Ahrens is unconvinced: “Why take farms from productive farmers? There are farms in former homelands lying unused. They say it’s bad (the land in these areas). Give it to me and in ten years I’ll turn it around.”

Many black farmers would find it difficult to develop land in the former homelands, set aside under apartheid for settlement of blacks, for lack of collateral.

“The commercial farmers produce food for 47 million South Africans. We don’t want to become like Zimbabwe, which used to have 4,500 commercial farmers. Now the number of white commercial farmers there has dwindled to about 200,” Ahrens added. “As a result, there’s an acute food shortage there. Zimbabweans are now running to South Africa to look for jobs.”

Zimbabwe’s land re-allocation programme followed farm occupations that began in 2000, spearheaded by veterans of the country’s 1970s independence war in apparent protest at the continued landlessness of majority blacks. Two decades after independence, much of Zimbabwe’s prime agricultural land remained in the hands of whites.

However, certain government critics view the occupations as having been orchestrated by government in a bid to short up support ahead of the 2000 parliamentary election, in which the ruling Zimbabwe African National Union-Patriotic Front faced its first serious challenge from the opposition.

Hall believes Ahrens’ fears are misplaced.

“The parallel with Zimbabwe is uncalled for. South Africa has legal and institutional mechanisms in place. Under South African laws, there’s compensation,” she told IPS.

Ahrens says he’s waiting for the land claims court to set a date for the hearing to determine the fate of Sterkstroom. If it rules in favour of the claimants, the Ahrens family will have to move.

“When your land is appropriated, you are given three months to leave the property. The government sets a price which you must accept. There is no appeal – it’s final,” Chris Jordaan, manager of property rights at the white-dominated Transvaal Agricultural Union of South Africa, told IPS. “This is what worries us.”

According to Jordaan, morale is low among farmers: “The atmosphere outside there is very depressing. First, you have land tax on farms coming up. Then you have expropriation. There has been constant pressure on commercial farmers for ten years. All this is restricting their abilityàto (work for) optimal production.”

“If the trend continues, we are going to loseàapproximately 12,000 commercial farmers in the next eight years,” he added, in reference to the period remaining for transfer of the 30 percent of agricultural land.

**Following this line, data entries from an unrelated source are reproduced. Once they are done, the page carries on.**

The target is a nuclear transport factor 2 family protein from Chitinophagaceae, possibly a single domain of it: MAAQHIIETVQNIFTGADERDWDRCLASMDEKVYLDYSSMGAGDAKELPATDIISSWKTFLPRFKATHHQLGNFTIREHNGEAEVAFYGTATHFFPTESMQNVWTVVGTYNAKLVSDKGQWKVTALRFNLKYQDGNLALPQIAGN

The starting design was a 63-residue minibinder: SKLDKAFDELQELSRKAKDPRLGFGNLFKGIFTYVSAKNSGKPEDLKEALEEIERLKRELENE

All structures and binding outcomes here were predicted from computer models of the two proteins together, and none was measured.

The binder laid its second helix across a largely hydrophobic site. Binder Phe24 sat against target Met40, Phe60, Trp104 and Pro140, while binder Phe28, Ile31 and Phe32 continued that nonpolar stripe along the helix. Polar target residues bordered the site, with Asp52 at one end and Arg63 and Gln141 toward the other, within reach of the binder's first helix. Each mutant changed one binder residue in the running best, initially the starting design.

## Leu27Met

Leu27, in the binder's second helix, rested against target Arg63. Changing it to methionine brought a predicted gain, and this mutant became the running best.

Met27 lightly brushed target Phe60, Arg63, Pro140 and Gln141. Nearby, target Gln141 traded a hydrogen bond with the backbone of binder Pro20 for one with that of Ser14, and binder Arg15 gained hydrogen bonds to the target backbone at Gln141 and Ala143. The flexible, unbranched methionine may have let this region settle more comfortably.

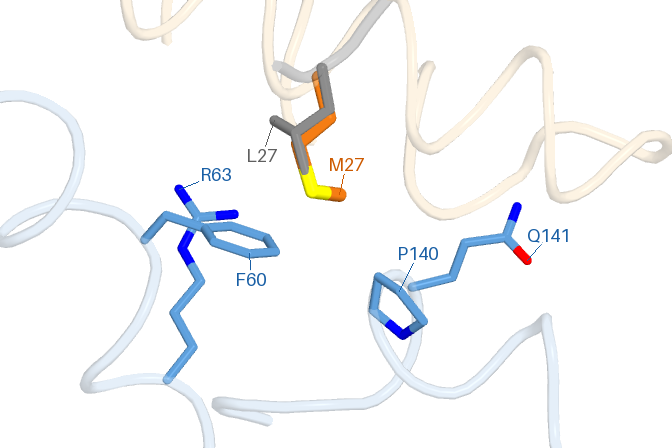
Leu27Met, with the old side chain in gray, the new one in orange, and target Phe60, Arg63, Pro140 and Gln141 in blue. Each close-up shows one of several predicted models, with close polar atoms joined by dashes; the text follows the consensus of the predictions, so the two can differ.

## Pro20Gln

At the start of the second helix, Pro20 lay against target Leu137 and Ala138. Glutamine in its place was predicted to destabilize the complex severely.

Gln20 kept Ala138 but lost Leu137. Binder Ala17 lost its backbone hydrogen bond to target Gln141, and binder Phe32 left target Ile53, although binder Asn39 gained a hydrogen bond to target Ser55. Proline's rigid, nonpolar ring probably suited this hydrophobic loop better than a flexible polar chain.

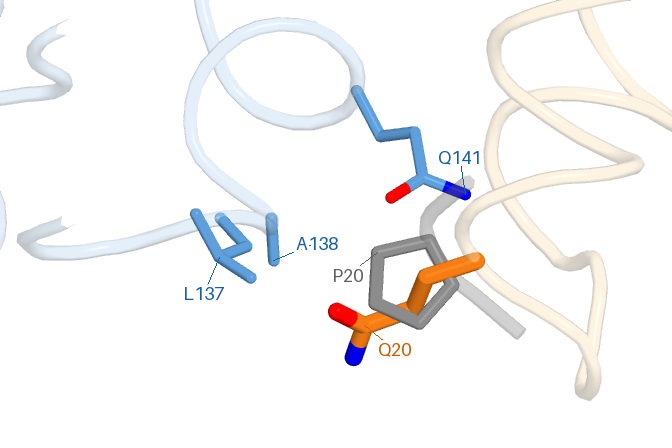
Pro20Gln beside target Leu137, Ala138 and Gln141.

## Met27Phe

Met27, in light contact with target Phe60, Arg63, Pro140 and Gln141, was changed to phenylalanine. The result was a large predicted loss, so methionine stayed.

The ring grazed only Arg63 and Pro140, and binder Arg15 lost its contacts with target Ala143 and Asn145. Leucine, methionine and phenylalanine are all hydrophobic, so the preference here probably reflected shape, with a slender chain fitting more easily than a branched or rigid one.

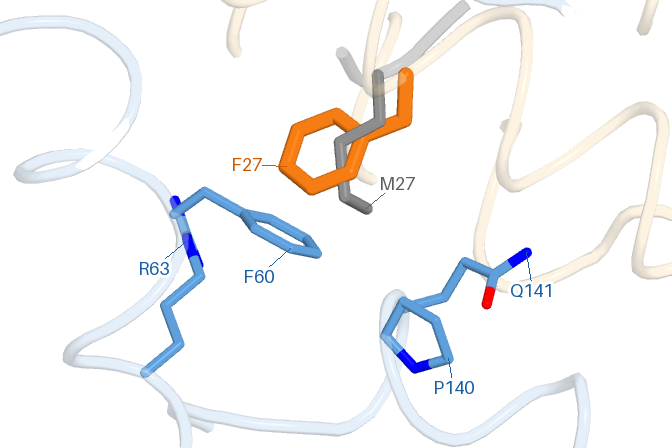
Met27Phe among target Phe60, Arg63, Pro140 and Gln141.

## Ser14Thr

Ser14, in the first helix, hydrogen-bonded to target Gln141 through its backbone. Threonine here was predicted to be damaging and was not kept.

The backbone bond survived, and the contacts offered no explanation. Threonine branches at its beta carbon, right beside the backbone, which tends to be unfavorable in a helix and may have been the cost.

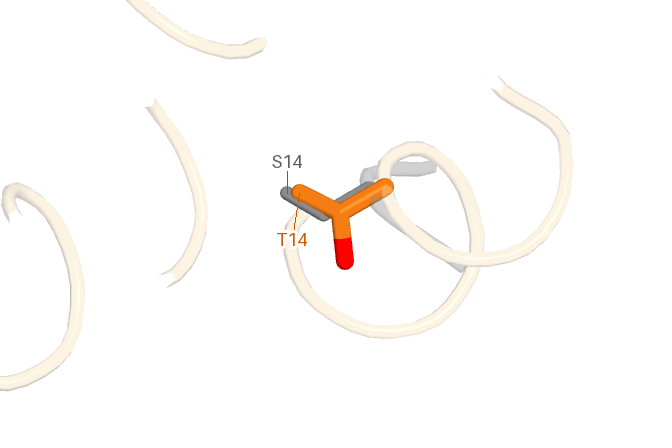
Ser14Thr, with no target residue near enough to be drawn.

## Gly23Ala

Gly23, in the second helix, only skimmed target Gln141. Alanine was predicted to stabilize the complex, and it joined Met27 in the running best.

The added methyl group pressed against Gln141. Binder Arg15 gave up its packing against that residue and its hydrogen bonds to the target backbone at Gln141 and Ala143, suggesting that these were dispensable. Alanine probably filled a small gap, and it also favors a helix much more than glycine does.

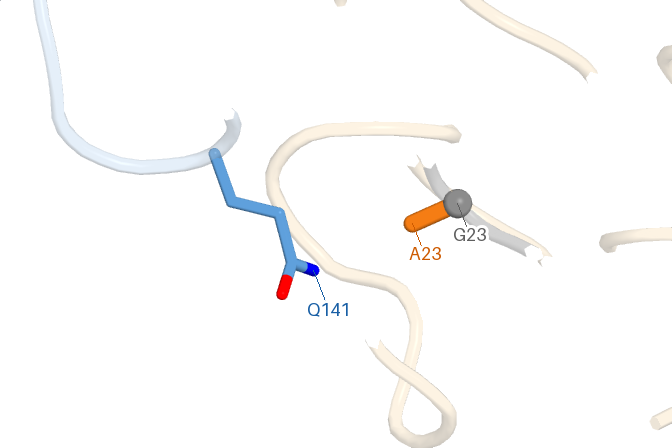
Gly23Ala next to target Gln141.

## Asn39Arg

“A farmer, who has lost his farm, will not return to farming again. He will need at least 12.5 million rand (about 1.8 million dollars) to buy a new farm, restock and get back into production. This takes about four years.”

However, Hall emphasises the necessity of land reform.

“This is part of the unfinished business of the transition in South Africa. It’s a key settlement to the agreement that made our reconciliation possible. But the state should make efforts to address land reform without hurting both parties (farmers and claimants).”